WWD: The monologue at the beginning of Still Slingin’ Jams is great, where does it come from?
That’s a voice message from my cousin. He’s always trying to wind me up. That was a good one and had to be added to the album. Still makes me laugh. It won’t make much sense to someone who isn’t Scottish. Or from Dundee in fact. He’s basically getting on at me for ignoring him ahaha!
WWD: How did you get into DJ’ing and production?

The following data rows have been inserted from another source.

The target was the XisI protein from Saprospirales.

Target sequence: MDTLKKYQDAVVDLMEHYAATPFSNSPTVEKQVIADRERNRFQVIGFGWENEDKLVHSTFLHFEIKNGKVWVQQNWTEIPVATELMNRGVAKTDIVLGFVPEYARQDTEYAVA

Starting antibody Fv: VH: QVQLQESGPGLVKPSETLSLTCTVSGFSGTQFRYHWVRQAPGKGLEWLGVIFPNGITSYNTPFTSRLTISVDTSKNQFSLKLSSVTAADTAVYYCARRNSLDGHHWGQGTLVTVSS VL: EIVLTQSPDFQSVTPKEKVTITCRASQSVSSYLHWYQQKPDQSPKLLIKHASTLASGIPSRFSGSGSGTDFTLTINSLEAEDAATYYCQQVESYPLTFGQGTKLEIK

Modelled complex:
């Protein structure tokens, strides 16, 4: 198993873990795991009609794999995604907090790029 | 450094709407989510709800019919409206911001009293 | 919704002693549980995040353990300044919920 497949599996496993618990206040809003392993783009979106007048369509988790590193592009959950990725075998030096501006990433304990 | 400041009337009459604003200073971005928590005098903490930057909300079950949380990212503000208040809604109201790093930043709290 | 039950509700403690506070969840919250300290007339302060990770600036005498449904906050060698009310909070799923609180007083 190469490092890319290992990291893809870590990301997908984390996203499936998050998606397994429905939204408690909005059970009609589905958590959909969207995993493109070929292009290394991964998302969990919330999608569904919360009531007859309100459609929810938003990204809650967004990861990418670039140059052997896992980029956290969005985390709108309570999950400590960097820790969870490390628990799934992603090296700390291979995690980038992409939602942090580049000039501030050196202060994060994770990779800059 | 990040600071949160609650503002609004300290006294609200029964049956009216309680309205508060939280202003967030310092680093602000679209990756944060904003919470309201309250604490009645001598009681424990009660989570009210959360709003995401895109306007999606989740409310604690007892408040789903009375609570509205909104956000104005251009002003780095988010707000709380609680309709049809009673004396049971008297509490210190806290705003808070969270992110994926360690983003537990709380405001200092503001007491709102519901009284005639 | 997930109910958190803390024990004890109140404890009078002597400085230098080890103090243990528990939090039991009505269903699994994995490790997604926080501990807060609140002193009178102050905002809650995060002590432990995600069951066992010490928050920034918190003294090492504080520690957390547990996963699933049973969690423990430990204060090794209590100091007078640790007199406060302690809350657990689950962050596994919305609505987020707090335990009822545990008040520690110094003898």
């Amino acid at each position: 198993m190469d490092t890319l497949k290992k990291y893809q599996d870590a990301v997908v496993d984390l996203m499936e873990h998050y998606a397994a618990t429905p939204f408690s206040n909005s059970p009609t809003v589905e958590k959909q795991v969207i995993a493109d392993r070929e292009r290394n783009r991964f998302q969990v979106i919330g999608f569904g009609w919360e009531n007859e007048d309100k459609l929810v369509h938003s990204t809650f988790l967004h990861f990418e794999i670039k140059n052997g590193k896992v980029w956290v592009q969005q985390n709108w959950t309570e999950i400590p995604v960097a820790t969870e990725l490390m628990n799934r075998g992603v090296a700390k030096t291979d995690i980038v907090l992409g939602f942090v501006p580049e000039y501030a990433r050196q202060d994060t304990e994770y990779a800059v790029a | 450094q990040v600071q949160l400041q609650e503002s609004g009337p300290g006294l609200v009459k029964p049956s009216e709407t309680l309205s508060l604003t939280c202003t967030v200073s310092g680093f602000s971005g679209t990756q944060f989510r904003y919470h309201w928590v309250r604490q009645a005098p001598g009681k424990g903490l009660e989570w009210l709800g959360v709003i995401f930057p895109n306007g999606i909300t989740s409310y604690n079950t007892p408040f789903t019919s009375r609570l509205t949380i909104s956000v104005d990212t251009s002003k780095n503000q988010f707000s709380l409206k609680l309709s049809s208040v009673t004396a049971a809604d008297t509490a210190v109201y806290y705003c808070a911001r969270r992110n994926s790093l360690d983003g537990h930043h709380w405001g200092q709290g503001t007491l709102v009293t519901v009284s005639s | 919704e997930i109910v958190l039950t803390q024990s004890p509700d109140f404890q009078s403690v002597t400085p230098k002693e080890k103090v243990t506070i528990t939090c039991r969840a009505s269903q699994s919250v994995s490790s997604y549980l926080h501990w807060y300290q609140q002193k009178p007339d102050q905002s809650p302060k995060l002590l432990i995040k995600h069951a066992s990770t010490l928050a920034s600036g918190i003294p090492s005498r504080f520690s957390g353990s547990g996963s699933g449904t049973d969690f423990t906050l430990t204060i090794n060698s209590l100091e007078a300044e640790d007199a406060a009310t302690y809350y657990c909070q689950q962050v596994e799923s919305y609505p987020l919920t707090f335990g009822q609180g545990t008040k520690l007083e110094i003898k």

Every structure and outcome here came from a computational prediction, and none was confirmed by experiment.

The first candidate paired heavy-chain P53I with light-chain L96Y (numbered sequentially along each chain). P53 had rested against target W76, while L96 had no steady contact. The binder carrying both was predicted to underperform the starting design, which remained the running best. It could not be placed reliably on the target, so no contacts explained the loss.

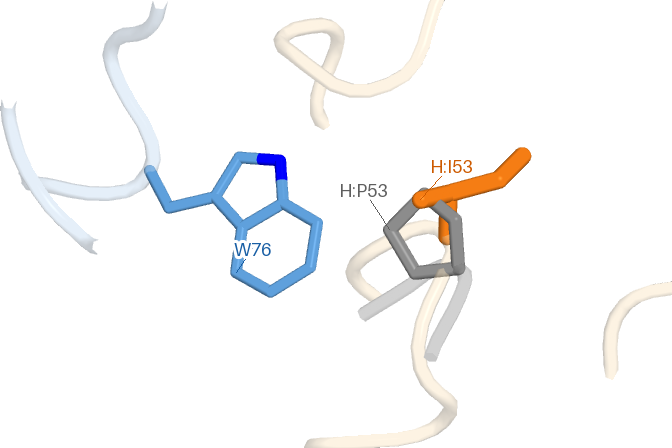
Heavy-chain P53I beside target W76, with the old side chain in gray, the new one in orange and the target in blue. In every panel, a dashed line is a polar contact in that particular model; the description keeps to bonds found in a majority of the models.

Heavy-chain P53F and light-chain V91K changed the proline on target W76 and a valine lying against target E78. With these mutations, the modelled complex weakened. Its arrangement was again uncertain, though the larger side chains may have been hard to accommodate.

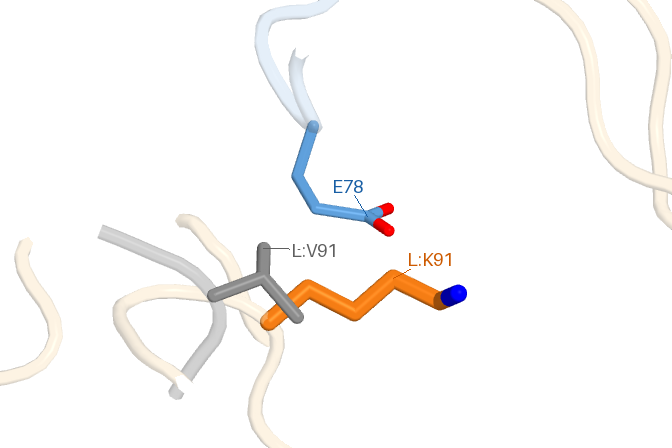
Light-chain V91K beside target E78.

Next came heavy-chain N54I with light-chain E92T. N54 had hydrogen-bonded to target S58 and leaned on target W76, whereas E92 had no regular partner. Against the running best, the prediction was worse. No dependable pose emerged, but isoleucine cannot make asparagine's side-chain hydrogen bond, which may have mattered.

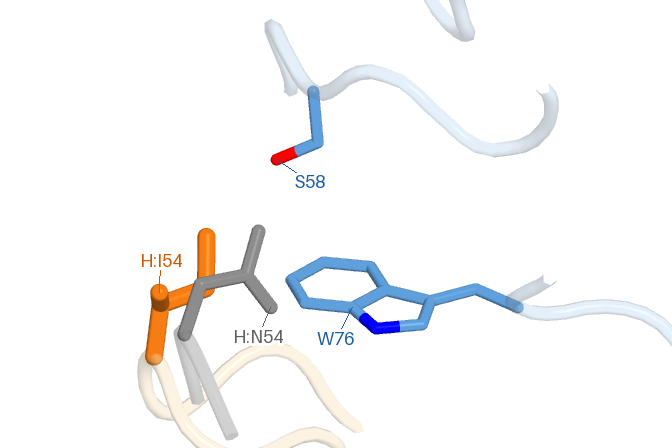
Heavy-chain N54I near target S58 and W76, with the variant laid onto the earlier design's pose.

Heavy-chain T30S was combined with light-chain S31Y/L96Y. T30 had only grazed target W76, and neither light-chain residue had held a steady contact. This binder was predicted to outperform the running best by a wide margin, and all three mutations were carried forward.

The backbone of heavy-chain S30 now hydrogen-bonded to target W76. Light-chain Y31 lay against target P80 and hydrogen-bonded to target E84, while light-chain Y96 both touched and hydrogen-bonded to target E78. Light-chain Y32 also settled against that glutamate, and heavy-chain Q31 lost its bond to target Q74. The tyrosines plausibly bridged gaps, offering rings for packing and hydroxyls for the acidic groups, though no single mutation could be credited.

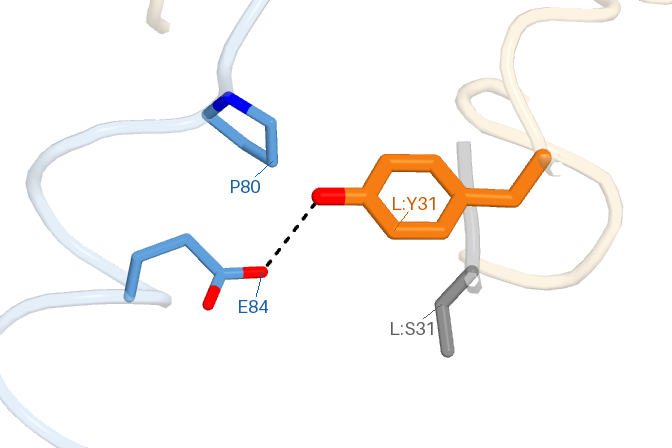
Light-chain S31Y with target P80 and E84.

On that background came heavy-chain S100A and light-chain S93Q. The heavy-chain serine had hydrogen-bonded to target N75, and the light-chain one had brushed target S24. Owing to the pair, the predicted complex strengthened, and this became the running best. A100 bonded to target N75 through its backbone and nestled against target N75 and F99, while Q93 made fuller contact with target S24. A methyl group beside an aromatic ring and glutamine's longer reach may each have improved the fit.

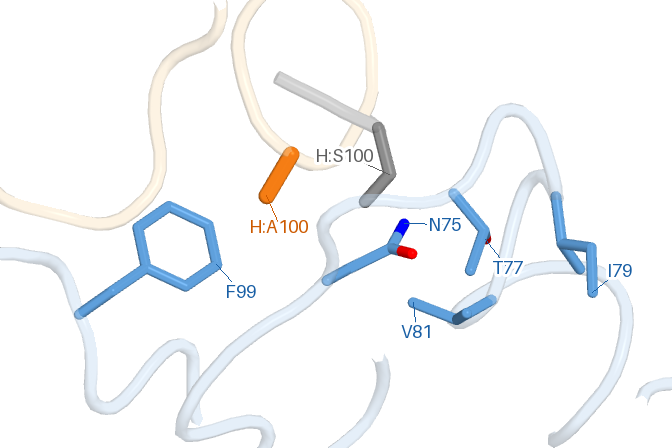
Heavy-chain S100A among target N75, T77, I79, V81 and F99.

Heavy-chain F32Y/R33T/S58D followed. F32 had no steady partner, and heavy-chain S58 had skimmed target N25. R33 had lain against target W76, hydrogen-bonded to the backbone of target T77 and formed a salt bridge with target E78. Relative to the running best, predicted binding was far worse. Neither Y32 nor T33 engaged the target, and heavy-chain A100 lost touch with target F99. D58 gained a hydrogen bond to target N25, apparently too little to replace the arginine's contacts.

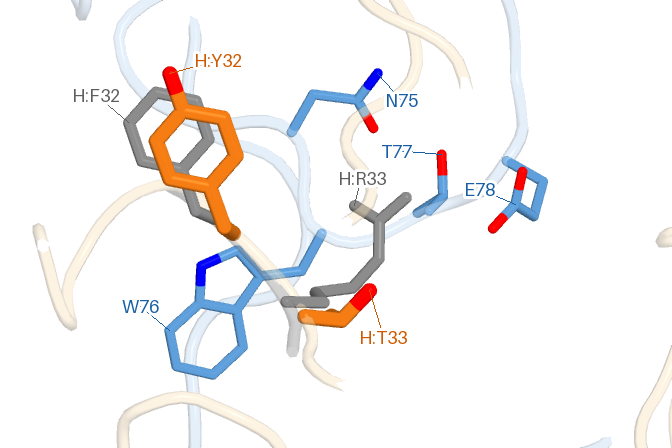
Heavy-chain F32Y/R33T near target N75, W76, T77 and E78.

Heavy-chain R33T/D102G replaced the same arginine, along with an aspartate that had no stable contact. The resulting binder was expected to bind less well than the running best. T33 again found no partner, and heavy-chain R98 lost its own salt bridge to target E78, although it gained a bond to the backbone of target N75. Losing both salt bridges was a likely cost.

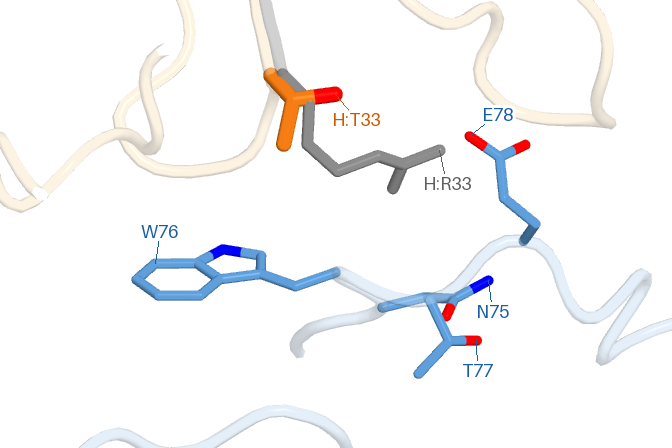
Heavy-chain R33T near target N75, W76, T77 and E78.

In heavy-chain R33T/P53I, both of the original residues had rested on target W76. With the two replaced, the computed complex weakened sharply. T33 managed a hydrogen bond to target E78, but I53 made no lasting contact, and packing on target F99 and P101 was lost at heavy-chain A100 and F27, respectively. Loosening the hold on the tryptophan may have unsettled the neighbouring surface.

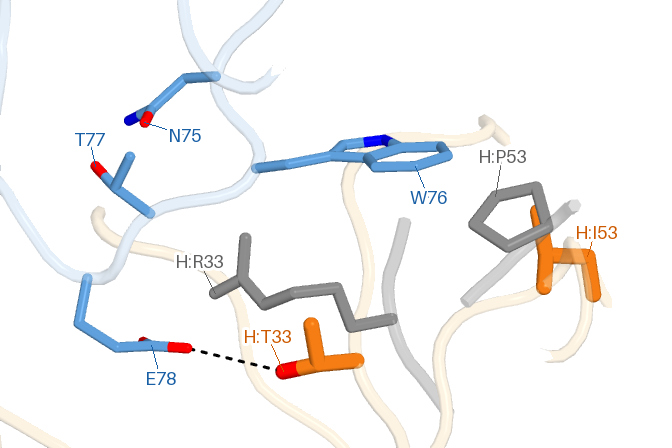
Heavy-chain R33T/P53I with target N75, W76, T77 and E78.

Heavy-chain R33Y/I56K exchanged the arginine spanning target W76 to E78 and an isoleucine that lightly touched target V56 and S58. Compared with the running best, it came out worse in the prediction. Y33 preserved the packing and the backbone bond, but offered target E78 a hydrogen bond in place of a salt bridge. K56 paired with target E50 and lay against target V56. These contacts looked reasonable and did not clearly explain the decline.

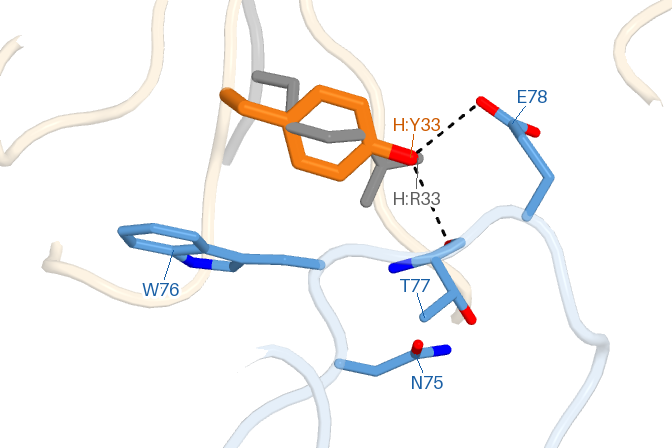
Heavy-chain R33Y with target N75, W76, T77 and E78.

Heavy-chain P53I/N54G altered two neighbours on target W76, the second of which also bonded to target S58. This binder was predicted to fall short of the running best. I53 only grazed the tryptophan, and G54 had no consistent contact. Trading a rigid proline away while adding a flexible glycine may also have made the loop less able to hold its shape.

I started djing when I was 16. I used to listen to Ferry Corsten’s Trance Nation and was fascinated by the transitions. Then my friend got decks and I was hooked. Production was a natural progression. I got belt drive decks for my Christmas and learned to DJ using trance and techno records. If you can mix on belt drives, you can mix on anything!
I started promoting nights in my home city in my early 20’s. Good fun. Anyone who is just starting out should try promoting nights in their home city. Always a great way to learn how to DJ properly, warm up etc. Also networking. Be proactive. And it’s a blast putting on nights with your friends.
WWD: You come from the East coast of Scotland, what can you tell us about the place you live and Scotland’s music scene in general?
I’m from Dundee. One of the smaller cities in Scotland. Scotland in general has a healthy music scene. A lot of really cool festivals and clubs. Though most of it is concentrated in Glasgow or Edinburgh. A lot of the DJs and producers are based in the bigger cities for obvious reasons. I think I will eventually move. But for now, I’m happy chilling in Dundee. I’m looking forward to seeing more acts coming out of Dundee, to be honest. It’s full of talent.
WWD: What’s next for AVNU? Are there any more projects in the works?
Hopefully more albums! I’ve got a lot of material that I’d like to eventually release. I want to produce music for other acts too. Maybe write something non-dance music. Cover as much ground as I can. There are also plans for a string of my edits to be released on vinyl. I’m working with a few of the boys from Ellum Audio on the Jupiter Jazz project. Which you’ll hear more about soon. That’s exciting. And collaboration with Raxon. Again on Ellum. That’s all I can share right now I’m afraid.